--- START ---

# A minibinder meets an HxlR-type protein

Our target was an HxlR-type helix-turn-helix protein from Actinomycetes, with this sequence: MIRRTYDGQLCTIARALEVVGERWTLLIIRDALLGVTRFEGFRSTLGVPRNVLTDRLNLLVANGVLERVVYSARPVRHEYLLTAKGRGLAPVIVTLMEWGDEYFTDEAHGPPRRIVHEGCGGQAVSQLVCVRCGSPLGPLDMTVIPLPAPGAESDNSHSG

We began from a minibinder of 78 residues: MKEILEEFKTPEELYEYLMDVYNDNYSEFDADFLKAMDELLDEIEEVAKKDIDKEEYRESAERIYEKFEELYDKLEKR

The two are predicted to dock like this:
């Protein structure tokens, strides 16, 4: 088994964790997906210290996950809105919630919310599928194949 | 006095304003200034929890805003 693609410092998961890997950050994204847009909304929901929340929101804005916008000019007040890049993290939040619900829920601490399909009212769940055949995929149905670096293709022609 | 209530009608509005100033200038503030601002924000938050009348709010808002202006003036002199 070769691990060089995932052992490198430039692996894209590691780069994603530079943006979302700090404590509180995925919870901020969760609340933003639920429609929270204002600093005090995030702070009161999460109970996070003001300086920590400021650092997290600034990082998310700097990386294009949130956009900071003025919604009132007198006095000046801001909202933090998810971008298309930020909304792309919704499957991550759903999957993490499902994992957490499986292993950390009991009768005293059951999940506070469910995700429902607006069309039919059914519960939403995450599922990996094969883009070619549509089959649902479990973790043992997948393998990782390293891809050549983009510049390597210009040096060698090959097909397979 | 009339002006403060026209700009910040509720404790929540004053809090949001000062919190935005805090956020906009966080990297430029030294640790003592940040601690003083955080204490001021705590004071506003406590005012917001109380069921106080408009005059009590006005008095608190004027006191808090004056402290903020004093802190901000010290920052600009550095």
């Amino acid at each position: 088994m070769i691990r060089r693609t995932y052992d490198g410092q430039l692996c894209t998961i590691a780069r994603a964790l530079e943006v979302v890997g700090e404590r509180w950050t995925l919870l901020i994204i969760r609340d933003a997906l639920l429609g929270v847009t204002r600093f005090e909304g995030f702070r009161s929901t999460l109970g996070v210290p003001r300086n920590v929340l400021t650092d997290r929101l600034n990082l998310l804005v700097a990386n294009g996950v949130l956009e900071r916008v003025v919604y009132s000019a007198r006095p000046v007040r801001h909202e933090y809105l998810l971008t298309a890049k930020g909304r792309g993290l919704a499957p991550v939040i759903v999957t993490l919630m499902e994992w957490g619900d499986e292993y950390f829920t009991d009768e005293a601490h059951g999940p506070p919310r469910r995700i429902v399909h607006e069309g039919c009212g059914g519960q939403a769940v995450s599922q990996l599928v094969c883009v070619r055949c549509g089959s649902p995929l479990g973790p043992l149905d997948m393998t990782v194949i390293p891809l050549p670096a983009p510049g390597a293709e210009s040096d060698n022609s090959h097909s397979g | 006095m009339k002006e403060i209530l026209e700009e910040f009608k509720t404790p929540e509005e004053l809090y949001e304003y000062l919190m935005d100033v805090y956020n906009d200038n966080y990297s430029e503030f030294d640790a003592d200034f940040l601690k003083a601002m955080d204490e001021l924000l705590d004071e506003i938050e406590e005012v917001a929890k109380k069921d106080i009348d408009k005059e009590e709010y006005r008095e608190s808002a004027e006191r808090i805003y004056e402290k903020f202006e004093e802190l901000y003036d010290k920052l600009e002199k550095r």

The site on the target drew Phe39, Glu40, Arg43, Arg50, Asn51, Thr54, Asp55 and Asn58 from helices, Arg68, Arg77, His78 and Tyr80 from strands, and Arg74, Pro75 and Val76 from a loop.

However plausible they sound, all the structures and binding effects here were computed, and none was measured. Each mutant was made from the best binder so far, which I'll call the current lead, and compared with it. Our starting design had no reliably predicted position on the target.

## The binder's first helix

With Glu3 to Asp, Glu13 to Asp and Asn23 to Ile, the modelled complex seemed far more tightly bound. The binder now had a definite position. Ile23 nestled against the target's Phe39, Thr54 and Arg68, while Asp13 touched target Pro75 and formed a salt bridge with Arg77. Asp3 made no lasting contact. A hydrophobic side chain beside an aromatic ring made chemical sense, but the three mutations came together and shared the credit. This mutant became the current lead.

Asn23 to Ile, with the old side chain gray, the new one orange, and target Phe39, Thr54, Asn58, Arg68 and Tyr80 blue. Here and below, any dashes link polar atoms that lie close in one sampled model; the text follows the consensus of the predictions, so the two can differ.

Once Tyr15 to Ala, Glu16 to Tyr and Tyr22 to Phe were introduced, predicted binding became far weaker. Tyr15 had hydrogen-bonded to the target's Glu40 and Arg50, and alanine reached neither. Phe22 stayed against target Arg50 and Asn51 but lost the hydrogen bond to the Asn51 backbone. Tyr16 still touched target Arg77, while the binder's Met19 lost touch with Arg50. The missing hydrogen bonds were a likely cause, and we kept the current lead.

--- END ---
--- START ---

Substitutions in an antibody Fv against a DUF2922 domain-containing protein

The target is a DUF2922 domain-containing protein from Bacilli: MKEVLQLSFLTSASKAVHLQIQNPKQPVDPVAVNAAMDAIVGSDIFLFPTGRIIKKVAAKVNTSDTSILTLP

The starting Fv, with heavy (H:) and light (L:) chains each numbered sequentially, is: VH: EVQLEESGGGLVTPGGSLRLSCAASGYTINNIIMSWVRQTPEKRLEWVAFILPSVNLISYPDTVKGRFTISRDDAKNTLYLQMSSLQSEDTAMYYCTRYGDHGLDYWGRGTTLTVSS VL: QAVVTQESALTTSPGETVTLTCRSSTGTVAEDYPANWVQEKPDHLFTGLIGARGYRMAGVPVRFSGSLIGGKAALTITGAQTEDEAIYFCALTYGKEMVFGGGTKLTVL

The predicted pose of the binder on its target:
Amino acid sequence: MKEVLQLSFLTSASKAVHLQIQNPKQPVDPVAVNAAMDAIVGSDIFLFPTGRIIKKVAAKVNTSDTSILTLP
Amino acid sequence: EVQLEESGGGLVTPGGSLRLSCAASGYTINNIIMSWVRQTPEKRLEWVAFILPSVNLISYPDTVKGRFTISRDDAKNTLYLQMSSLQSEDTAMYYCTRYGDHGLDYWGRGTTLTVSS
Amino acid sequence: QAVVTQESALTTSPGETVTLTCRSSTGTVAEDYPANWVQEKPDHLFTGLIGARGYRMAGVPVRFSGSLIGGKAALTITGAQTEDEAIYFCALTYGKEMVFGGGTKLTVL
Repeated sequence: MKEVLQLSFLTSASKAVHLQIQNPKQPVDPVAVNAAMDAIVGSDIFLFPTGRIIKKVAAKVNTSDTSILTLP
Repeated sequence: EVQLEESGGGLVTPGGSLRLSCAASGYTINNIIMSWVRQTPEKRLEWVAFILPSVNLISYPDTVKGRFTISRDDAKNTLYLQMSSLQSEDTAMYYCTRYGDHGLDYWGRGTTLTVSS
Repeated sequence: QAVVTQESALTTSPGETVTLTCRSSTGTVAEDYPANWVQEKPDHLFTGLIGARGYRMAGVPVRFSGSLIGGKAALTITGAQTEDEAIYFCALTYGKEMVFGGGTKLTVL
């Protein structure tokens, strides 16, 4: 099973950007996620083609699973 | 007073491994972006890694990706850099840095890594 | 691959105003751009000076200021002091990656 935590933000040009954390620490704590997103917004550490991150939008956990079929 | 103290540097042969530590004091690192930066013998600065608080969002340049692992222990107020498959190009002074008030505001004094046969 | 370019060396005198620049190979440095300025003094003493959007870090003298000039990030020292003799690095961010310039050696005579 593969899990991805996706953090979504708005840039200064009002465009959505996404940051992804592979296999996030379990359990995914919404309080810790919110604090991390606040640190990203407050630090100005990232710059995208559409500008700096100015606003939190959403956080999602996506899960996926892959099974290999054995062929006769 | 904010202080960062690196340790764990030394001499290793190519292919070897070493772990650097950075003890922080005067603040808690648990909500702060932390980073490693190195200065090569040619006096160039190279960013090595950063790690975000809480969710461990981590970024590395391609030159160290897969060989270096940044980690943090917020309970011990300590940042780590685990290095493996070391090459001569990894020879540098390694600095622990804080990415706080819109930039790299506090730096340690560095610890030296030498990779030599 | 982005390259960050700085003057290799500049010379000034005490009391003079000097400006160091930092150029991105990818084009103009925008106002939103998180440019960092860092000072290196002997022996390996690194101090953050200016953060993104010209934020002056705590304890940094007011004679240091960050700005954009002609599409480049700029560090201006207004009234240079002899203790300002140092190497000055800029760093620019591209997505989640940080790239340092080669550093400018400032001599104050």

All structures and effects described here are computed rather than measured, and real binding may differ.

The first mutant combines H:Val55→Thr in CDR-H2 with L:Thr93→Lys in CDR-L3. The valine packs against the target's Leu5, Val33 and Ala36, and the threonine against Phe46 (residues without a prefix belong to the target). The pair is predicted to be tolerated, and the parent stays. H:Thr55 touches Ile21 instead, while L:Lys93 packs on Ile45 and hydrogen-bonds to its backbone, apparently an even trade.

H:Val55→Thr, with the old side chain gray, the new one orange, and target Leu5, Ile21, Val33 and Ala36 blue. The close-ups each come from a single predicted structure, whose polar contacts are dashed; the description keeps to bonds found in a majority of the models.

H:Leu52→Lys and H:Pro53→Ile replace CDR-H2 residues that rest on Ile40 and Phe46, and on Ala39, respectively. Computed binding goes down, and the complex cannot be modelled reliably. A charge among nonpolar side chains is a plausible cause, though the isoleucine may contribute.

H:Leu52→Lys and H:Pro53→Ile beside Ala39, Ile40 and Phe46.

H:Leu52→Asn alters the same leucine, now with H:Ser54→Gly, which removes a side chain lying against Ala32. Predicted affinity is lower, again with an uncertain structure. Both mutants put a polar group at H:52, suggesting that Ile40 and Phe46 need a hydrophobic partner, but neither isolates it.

--- END ---

§ Required work
Since only part of the listing is wanted, copy exactly the lines from the one holding "# A minibinder meets an HxlR-type protein" to the one holding "The two are", both included.

§ Answer for this exercise
# A minibinder meets an HxlR-type protein

Our target was an HxlR-type helix-turn-helix protein from Actinomycetes, with this sequence: MIRRTYDGQLCTIARALEVVGERWTLLIIRDALLGVTRFEGFRSTLGVPRNVLTDRLNLLVANGVLERVVYSARPVRHEYLLTAKGRGLAPVIVTLMEWGDEYFTDEAHGPPRRIVHEGCGGQAVSQLVCVRCGSPLGPLDMTVIPLPAPGAESDNSHSG

We began from a minibinder of 78 residues: MKEILEEFKTPEELYEYLMDVYNDNYSEFDADFLKAMDELLDEIEEVAKKDIDKEEYRESAERIYEKFEELYDKLEKR

The two are predicted to dock like this:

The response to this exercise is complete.